Monday 26 January 2009


INDIAN ECONOMY TO DECELERATE, BUT NO NEED TO PRESS PANIC BUTTON

The Economic Times, January 26, 2009

China has just declared the GDP estimates for the fourth quarter and the outcome was not very encouraging. The Chinese economy, which is now world’s third-largest, (in nominal terms) grew by just 6.8% during the December ’08 quarter. This is a sharp deceleration from 9% growth in the previous three months and 13% expansion in whole of 2007.

The news would come as a rude shock to many economic observers and investors. China’s economy was supposed to experience only a mild slowdown and thus cushion the global impact of a recession in North America, Euro zone and Japan. The latest estimates from Chinese statistics bureau have now put cold water on this hope. Simultaneously, it has highlighted the head winds being faced by the emerging economies. The world’s attention will now be focussed on India, the developing world’s second-biggest economy.
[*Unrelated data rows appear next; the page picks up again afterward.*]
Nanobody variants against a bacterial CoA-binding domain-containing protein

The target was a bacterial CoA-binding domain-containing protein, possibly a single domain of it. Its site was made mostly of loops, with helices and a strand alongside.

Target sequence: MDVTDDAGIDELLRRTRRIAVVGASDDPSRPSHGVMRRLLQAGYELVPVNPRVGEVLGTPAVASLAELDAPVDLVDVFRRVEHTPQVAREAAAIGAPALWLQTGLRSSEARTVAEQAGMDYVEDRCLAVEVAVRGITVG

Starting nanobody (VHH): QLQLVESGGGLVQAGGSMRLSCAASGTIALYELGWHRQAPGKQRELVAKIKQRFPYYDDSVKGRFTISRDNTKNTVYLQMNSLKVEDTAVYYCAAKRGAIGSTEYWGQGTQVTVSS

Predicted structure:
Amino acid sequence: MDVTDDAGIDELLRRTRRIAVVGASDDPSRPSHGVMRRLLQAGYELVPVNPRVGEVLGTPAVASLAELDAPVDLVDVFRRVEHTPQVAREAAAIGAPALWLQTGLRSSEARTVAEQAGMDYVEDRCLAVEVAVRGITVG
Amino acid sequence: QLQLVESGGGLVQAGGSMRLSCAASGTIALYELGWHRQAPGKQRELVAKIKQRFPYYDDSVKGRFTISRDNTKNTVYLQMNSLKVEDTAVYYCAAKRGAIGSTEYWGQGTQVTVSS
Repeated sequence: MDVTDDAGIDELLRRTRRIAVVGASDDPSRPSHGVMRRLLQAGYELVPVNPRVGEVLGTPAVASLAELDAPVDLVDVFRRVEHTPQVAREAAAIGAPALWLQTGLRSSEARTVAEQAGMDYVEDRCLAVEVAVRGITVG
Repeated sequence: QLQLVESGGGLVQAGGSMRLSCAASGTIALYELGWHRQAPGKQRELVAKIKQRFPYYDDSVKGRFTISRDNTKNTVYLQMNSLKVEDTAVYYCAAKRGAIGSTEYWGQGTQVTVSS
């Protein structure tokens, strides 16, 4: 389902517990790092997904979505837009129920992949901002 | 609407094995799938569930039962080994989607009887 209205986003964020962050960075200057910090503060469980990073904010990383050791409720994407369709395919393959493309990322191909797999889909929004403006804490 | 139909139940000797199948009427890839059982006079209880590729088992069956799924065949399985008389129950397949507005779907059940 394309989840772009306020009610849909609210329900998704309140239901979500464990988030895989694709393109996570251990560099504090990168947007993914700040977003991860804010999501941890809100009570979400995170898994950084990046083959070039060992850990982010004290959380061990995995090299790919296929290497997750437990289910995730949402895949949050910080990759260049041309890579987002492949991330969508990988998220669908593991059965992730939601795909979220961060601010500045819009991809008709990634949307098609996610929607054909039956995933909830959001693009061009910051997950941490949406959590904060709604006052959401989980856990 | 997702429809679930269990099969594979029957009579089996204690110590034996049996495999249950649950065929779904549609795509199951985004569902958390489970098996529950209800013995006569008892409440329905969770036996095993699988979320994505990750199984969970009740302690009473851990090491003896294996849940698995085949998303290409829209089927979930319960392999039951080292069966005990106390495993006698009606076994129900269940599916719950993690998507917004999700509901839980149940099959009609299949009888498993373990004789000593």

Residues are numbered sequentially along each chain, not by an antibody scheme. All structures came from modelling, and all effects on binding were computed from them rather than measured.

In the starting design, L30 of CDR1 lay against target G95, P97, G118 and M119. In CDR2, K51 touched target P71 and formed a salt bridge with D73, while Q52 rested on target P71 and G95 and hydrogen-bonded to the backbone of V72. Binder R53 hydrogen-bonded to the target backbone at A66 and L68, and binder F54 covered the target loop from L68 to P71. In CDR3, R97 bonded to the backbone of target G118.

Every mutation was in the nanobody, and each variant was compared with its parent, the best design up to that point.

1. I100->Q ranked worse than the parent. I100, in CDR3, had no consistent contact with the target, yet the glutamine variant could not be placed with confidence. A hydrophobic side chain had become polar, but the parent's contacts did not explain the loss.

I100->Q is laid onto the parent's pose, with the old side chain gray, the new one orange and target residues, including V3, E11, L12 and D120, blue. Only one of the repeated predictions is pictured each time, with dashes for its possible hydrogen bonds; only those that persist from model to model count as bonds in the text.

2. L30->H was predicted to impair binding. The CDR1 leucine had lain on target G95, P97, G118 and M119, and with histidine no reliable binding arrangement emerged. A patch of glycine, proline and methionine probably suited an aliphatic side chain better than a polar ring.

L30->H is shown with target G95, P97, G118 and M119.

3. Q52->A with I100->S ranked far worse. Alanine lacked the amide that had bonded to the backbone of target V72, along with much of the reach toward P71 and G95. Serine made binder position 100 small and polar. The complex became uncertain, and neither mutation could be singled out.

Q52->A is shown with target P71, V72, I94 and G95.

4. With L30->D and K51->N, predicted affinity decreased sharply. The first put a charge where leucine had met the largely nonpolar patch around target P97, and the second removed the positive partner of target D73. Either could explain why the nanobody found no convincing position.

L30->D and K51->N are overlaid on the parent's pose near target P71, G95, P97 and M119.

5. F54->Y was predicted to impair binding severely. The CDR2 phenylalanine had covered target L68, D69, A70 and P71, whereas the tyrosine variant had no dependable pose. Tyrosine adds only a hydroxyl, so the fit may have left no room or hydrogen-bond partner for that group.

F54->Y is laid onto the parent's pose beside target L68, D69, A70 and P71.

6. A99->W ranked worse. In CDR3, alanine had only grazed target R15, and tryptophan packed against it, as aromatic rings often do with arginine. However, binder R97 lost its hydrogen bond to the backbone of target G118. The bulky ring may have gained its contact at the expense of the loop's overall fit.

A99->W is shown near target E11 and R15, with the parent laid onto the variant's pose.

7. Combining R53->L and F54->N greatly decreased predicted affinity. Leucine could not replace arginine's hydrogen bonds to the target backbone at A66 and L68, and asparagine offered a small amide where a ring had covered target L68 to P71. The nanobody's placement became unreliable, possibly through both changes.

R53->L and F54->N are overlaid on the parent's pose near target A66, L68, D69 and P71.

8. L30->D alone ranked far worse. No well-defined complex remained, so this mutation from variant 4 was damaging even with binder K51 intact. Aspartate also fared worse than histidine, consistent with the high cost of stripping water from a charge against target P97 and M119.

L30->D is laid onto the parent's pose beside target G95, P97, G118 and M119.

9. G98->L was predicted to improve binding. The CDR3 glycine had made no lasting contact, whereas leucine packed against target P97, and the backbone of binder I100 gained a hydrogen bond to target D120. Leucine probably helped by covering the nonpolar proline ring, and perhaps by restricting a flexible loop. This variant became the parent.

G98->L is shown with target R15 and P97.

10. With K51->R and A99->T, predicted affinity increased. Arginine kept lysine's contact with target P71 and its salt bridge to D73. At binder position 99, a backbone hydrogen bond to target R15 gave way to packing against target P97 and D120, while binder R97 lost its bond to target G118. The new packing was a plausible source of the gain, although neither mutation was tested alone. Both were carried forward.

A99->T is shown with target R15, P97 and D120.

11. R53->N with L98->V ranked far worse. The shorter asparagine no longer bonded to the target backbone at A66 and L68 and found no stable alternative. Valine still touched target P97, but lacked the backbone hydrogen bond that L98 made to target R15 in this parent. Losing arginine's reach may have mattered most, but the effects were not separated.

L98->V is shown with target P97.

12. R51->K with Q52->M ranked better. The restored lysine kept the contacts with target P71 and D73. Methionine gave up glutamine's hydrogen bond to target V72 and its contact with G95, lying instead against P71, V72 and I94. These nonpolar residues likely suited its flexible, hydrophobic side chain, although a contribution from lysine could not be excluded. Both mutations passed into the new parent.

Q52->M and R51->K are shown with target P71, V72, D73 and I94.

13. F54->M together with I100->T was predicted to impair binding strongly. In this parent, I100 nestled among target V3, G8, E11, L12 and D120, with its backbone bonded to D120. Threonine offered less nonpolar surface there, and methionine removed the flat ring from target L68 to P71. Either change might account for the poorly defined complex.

The question every one will be asking is how vulnerable is the Indian economy? Certain leading indicators such as exports and manufacturing output is clearly showing that Indian economy slowing down. But how severe can it get?

To get an answer to that we have to look at the expenditure side of the India’s economy. In an economy gross domestic product (GDP) is nothing but the sum total of good and services produced in that economy in a given year.